OK. So which is it. Deconstruction or modernity?

blah blah blah. i should but back on the coffee.

Bitch | Lab said...

Correction: I should CUT back on the coffee.

belledame222 said...

I dunno, but whatever it is, it makes me laff, and sometimes roll my eyes. That's all I know.

belledame222 said...
This comment has been removed by a blog administrator.
belledame222 said...

per violence, Jean: see below re wishing broken-off fingernails (in Duke case) could've been lodged in rapist fuckers' eyeballs, at least.

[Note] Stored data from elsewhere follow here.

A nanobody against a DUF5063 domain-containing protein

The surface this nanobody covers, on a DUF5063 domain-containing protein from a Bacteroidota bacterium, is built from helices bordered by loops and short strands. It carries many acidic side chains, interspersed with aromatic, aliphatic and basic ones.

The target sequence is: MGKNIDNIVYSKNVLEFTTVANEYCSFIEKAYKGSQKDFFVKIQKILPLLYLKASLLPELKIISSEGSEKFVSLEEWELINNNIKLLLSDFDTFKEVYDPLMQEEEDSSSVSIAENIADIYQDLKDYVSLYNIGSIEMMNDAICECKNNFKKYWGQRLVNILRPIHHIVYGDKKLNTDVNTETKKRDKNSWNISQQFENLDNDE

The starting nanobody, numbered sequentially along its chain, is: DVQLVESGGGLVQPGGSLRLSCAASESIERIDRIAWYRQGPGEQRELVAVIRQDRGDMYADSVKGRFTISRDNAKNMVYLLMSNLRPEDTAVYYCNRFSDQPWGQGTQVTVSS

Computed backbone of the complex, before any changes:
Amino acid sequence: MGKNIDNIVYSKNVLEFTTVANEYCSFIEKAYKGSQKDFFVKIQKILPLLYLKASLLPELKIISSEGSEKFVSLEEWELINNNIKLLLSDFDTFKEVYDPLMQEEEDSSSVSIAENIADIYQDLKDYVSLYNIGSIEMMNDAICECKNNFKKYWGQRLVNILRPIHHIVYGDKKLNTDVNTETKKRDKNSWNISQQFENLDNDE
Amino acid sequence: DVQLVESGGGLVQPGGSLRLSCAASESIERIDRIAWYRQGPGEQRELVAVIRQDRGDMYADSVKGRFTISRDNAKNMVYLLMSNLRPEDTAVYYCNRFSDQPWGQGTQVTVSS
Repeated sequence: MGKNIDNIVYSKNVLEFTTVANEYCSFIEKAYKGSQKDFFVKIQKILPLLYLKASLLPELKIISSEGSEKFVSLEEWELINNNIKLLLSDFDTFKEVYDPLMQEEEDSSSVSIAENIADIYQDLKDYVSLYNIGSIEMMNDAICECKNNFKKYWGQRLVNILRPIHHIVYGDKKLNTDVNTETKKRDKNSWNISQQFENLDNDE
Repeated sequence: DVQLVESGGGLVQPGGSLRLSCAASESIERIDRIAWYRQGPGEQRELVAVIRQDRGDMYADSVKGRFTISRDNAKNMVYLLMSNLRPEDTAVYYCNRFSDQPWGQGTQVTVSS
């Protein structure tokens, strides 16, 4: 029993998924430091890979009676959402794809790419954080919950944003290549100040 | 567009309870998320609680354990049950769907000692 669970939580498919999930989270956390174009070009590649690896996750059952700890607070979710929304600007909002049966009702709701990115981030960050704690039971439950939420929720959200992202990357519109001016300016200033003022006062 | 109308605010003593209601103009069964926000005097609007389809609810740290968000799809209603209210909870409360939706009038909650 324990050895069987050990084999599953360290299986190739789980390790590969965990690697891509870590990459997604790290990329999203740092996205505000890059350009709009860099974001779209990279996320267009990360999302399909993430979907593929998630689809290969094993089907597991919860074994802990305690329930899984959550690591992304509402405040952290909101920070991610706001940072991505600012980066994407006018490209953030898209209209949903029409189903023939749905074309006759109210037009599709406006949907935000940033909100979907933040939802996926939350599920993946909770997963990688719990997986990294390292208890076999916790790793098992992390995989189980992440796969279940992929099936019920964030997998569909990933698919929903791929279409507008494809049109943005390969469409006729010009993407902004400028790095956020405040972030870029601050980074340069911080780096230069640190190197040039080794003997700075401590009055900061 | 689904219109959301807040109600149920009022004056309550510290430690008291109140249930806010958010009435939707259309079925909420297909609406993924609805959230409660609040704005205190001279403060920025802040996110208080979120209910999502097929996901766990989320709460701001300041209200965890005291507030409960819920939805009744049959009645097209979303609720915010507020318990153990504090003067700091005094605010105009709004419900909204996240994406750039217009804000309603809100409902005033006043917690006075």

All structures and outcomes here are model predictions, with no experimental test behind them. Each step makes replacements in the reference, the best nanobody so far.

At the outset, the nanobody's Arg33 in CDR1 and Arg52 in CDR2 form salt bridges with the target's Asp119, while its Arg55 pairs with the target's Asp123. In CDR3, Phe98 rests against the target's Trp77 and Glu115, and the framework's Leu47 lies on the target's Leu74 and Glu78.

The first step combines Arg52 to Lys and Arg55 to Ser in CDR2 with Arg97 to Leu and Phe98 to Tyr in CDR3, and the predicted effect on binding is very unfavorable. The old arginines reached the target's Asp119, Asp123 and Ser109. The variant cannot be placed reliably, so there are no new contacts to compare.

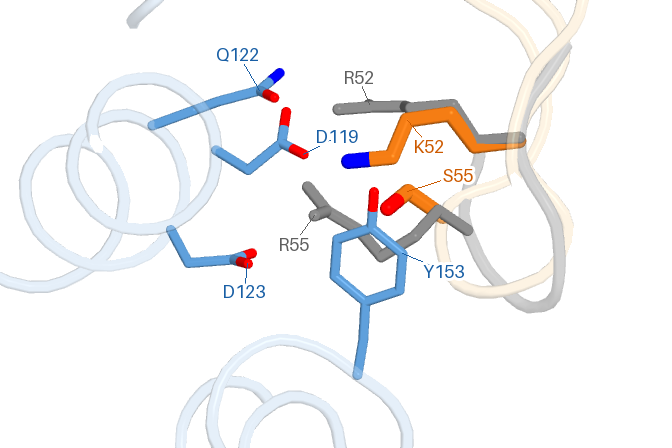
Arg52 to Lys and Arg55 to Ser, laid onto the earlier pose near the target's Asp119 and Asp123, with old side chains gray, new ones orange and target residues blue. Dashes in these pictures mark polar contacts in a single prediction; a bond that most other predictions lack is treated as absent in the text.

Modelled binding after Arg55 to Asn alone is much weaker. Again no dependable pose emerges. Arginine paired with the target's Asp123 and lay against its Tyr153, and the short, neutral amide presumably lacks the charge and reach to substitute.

yes, I'm a tad ambivalent, there, clearly. I...well, that's yet another whole post, no doubt.

Sage said...

Waaay rad, dude.

I see it as all as an addiction to the status symbol of being the outsider rather than being an outsider by refusing to accept the way we live as the way we *should* live without further, deeper exploration. Once they start looking normal, they've got to establish a new difference. I look forward to the "new different" being our current mainstream and the radicals (the useful type) running the show.

Bitch | Lab said...

@ belle

I never thought much one way or another about violence -- like I was pretty sure I wasn't a supporter. The thought of war just turns my stomach. Death row. I just. I cant' deal.

Then I had a kid. Then the county I lived in was threated with a radioactive waste dump siting. Then one day I was protesting with the cops pointing rifles at us and the people who in positions of power in Albany, NY were calling us a bunch of dumb ass hicks and rednecks (in so many words).

I saw those guns, I thought of my kid, and I was, at that point, ready to die because no way would I let my kid or any kid grow up in a world wear mofos with guns think they can do WTF they want.

I confess that it was like another worldly state of mind I was in. All your energy just focused, ready to fight back with anything you have.

It was the indignity that Jean writes about on her blog. The daily indignities just build up and culminate until there is this one indiginity that just blows it all apart. It can be big, like a gun pointed at you, or just another small one, like the loss of a job.

So, yeah, like Jean I can sympathize. In my everyday state, oh, the thought of war and fighting and bloodshed -- it jsut ain't my thing. But that one day, facing the barrell of a gun? Totally changed the way I think about my so called tendencies toward non-violence.

belledame222 said...

Well, it ties back into what I was trying to get at wrt trying to become more whole versus more pure. We're all capable of it. To some extent it's unescapable. Life feeds on life. You draw your lines, you pays your money and you takes your choice. That's all you can do.

Bitch | Lab said...

@ belle

I simply loved the way you pointed out earlier today that the fact is, everyone's trying to carve out this radical thing or maybe it's the authenticity thing. But whatever it is, the 'click' was there. I hadn't really thought of it before.

I'm waiting for the book and the radical errrr. consciousness raising street theater and performance art. O! and the stand up routine. This is just awesome stuff.

belledame222 said...

: )

Veronica said...

I'm pretty sure that "radical" lost all meaning by 1971. 'Cept for BMX racers and mutant turtles in the 80's.

Fidelbogen said...

Eh, I don't know if your Blogger photo is actually YOU or not, but. . .
I would say that the impression it conveys is not so much "cheap" as retro tacky.